[Dataset excerpts]
<<<<

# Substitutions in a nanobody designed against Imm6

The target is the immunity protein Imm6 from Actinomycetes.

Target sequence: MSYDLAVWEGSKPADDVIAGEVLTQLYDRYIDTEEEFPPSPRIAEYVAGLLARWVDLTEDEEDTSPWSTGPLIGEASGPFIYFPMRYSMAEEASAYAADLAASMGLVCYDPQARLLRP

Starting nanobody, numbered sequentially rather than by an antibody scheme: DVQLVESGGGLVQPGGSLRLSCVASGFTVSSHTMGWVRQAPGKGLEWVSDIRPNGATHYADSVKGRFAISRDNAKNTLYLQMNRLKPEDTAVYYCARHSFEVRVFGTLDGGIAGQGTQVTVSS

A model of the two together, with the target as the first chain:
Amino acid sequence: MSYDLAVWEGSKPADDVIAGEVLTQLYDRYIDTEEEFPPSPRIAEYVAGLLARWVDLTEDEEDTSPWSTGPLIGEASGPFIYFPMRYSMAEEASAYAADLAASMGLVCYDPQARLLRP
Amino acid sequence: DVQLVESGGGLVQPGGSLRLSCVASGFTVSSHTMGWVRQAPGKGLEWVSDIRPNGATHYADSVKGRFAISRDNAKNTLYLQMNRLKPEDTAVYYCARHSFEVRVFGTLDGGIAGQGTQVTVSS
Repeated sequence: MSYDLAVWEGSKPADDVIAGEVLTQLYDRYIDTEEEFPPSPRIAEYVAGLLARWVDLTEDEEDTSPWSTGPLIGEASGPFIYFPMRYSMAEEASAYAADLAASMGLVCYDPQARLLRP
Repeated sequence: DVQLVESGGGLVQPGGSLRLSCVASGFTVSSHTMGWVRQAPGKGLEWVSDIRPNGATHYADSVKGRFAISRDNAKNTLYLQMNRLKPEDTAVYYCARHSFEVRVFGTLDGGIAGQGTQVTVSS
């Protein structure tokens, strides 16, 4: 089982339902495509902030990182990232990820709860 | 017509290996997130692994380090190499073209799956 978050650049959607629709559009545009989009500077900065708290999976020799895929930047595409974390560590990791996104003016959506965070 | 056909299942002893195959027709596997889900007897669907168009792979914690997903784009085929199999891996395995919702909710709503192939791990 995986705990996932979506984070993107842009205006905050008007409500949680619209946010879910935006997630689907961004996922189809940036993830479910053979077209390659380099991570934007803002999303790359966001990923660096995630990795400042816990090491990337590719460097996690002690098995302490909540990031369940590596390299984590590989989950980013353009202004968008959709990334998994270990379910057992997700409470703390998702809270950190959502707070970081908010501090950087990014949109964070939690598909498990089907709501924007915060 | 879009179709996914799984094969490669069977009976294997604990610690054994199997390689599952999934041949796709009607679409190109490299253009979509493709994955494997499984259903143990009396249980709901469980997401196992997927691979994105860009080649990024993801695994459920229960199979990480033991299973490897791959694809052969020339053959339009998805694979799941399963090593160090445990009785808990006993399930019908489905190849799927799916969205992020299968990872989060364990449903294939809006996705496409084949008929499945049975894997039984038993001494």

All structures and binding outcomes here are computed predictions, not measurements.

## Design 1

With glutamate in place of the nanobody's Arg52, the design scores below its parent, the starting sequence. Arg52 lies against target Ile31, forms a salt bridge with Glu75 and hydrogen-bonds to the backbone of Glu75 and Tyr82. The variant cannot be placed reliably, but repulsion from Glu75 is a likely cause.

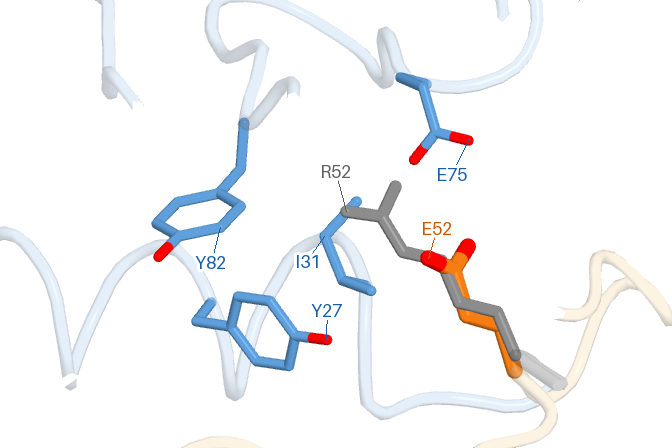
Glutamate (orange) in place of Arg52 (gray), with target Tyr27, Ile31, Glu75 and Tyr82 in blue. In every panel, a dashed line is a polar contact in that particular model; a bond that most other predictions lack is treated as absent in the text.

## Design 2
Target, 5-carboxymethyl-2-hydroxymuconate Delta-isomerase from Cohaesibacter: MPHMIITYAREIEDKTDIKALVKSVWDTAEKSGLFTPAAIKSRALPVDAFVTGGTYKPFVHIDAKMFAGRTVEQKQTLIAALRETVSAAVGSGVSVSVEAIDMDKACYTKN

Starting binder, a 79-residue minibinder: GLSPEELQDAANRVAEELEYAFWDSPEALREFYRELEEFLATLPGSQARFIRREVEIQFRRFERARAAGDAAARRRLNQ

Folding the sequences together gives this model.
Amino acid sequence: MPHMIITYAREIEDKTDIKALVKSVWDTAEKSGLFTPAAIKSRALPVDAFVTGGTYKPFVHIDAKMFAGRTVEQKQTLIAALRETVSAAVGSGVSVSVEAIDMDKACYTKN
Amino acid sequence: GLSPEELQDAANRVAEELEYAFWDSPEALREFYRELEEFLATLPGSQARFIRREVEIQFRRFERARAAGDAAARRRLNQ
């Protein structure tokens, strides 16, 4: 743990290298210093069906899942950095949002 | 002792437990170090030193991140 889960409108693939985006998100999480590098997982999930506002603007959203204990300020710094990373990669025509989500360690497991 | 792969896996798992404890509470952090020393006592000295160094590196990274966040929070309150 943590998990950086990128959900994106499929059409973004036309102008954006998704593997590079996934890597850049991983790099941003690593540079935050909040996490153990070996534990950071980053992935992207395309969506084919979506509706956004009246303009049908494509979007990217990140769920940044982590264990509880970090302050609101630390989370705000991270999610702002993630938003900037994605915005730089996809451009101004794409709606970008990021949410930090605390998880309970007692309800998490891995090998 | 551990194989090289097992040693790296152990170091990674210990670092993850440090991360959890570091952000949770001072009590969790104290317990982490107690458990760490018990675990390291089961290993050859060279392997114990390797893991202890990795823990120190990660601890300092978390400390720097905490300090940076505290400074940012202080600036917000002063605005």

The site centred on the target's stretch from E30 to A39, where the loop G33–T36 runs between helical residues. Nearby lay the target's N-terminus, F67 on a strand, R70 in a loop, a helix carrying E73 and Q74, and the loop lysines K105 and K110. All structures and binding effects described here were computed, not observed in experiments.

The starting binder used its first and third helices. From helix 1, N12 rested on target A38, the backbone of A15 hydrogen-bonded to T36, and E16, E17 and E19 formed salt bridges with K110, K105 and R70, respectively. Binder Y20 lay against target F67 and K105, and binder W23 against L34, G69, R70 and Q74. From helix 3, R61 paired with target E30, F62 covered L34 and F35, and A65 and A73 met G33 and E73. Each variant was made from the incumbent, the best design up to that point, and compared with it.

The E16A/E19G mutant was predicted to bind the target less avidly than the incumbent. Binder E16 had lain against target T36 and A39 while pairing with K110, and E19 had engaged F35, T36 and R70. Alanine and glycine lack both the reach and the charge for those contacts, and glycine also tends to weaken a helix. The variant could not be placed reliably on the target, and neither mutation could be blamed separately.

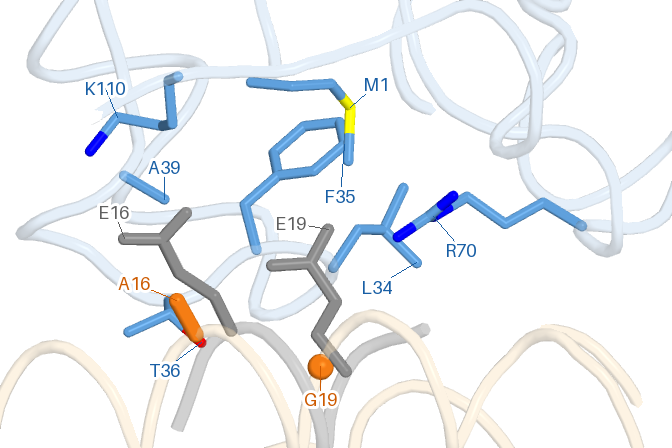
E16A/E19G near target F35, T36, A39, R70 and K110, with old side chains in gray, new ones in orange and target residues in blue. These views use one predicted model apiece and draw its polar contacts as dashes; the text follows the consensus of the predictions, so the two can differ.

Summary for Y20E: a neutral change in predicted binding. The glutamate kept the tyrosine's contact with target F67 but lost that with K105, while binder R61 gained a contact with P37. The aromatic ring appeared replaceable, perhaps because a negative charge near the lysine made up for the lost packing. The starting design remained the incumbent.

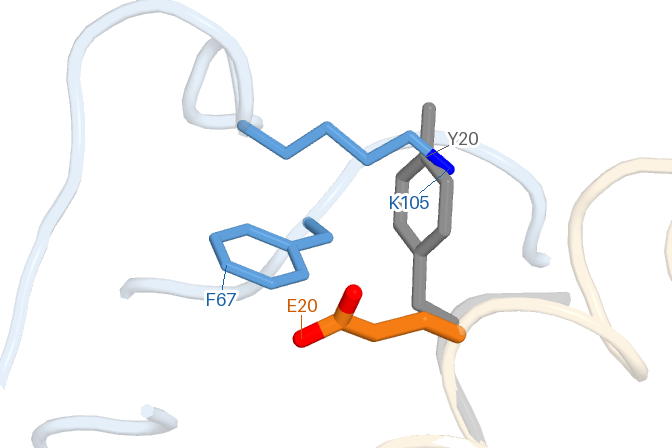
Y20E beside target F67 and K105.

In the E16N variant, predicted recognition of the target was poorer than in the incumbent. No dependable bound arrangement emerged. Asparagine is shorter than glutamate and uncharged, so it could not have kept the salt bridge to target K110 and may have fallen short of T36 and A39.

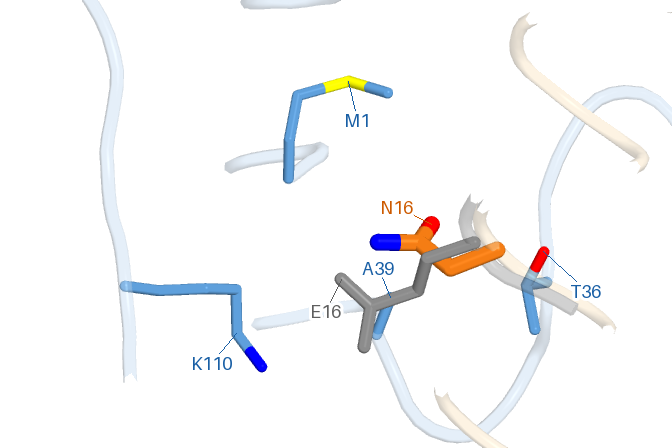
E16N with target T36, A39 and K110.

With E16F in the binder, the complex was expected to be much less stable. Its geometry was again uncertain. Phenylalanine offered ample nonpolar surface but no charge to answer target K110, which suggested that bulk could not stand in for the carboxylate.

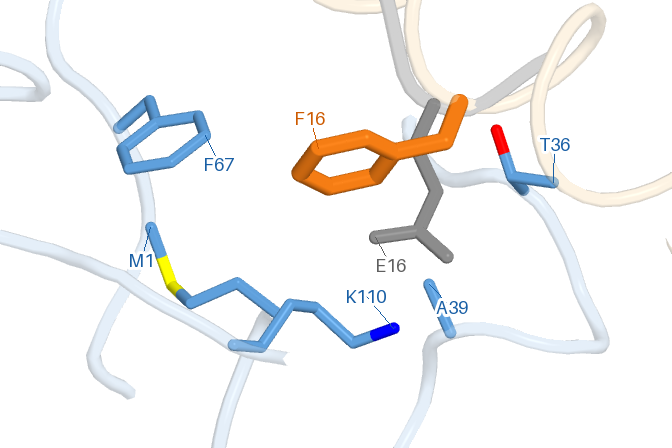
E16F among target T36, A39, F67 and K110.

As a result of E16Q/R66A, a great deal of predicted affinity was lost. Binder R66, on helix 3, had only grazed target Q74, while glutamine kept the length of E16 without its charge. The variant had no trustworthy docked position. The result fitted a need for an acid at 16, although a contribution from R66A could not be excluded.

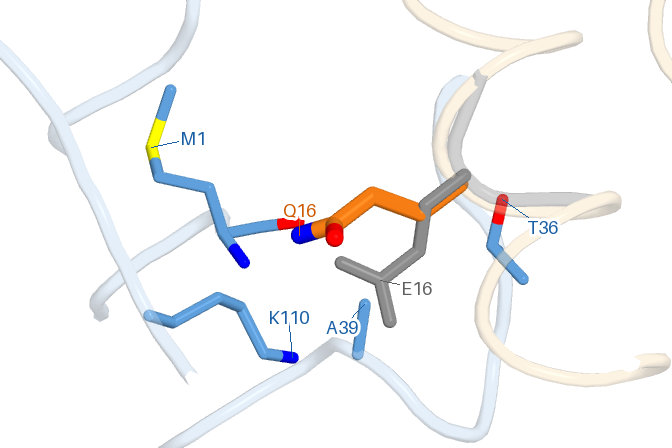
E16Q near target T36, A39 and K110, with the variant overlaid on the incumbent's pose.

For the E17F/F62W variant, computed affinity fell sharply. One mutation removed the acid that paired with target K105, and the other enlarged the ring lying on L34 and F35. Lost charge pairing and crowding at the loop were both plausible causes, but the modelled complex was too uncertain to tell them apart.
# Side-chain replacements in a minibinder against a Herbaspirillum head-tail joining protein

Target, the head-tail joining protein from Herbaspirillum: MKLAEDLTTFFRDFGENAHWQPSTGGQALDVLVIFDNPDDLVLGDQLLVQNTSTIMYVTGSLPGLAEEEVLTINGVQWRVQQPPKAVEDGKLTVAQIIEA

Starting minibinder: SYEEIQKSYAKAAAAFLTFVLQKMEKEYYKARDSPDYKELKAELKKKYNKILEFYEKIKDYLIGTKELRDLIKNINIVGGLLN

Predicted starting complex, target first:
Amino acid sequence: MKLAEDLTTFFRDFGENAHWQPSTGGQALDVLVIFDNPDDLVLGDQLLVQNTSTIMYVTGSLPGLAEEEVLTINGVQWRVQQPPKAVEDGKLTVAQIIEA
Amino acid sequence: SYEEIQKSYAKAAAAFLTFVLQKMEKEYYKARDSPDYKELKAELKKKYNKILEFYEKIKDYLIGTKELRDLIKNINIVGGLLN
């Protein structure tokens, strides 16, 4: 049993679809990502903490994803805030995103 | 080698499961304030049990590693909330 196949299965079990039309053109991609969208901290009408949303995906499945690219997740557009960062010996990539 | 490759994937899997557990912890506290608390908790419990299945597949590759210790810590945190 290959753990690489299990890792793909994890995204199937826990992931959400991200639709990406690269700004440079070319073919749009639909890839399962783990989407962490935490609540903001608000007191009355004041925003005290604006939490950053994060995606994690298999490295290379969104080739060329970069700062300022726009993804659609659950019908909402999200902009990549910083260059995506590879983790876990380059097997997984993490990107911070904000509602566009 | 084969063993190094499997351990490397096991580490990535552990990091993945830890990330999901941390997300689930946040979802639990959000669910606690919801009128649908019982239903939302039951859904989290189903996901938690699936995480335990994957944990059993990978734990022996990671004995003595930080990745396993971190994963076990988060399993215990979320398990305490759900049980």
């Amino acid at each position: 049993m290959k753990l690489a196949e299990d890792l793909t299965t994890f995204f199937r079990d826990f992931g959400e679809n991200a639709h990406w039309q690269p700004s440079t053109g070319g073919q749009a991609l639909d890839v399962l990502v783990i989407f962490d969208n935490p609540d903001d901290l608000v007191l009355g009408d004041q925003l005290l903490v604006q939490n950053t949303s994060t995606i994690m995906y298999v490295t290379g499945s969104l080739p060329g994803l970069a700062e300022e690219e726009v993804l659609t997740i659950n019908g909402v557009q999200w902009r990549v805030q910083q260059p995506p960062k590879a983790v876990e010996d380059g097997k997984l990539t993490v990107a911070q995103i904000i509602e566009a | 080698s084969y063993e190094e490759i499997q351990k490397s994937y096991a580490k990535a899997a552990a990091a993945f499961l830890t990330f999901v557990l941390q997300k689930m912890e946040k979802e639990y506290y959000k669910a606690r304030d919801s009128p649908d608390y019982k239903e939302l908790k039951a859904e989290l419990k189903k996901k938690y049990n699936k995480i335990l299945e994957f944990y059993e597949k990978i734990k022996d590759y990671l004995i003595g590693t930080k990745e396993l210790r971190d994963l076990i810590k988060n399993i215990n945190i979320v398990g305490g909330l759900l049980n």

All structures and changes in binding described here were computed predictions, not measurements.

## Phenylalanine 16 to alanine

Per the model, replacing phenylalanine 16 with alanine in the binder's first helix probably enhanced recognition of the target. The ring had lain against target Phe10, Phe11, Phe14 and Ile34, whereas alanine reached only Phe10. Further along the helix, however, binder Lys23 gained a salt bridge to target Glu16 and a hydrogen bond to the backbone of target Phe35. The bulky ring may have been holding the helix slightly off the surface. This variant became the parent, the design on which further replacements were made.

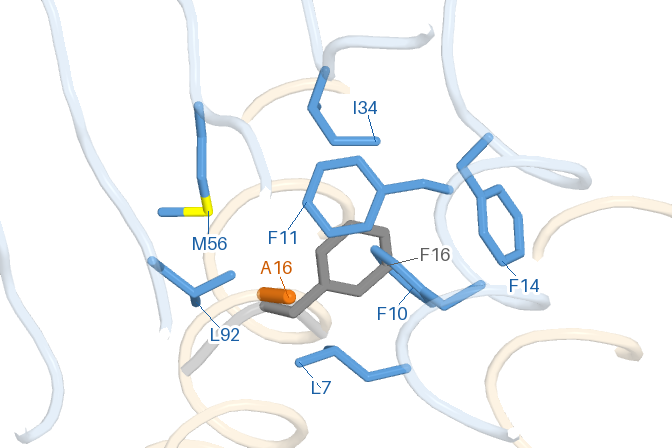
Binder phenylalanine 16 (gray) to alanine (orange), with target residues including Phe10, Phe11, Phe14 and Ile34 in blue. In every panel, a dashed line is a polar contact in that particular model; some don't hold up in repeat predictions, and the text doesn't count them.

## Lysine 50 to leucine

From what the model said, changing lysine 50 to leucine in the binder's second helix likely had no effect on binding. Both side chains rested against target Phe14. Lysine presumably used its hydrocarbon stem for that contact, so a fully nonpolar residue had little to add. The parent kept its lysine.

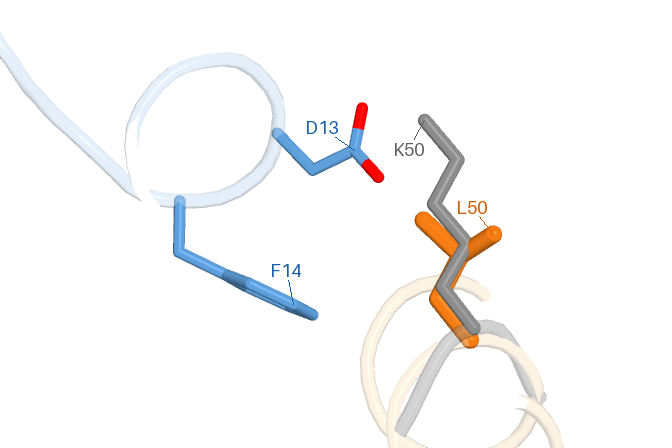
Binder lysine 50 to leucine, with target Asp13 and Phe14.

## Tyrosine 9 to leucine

>>>>

### TASK BRIEF
Look above for the line holding "## Design 2" and the line holding "Folding the sequences". Retype both, and every line between them, word for word and nothing else.

### SOLUTION TO THE PROBLEM
## Design 2
Target, 5-carboxymethyl-2-hydroxymuconate Delta-isomerase from Cohaesibacter: MPHMIITYAREIEDKTDIKALVKSVWDTAEKSGLFTPAAIKSRALPVDAFVTGGTYKPFVHIDAKMFAGRTVEQKQTLIAALRETVSAAVGSGVSVSVEAIDMDKACYTKN

Starting binder, a 79-residue minibinder: GLSPEELQDAANRVAEELEYAFWDSPEALREFYRELEEFLATLPGSQARFIRREVEIQFRRFERARAAGDAAARRRLNQ

Folding the sequences together gives this model.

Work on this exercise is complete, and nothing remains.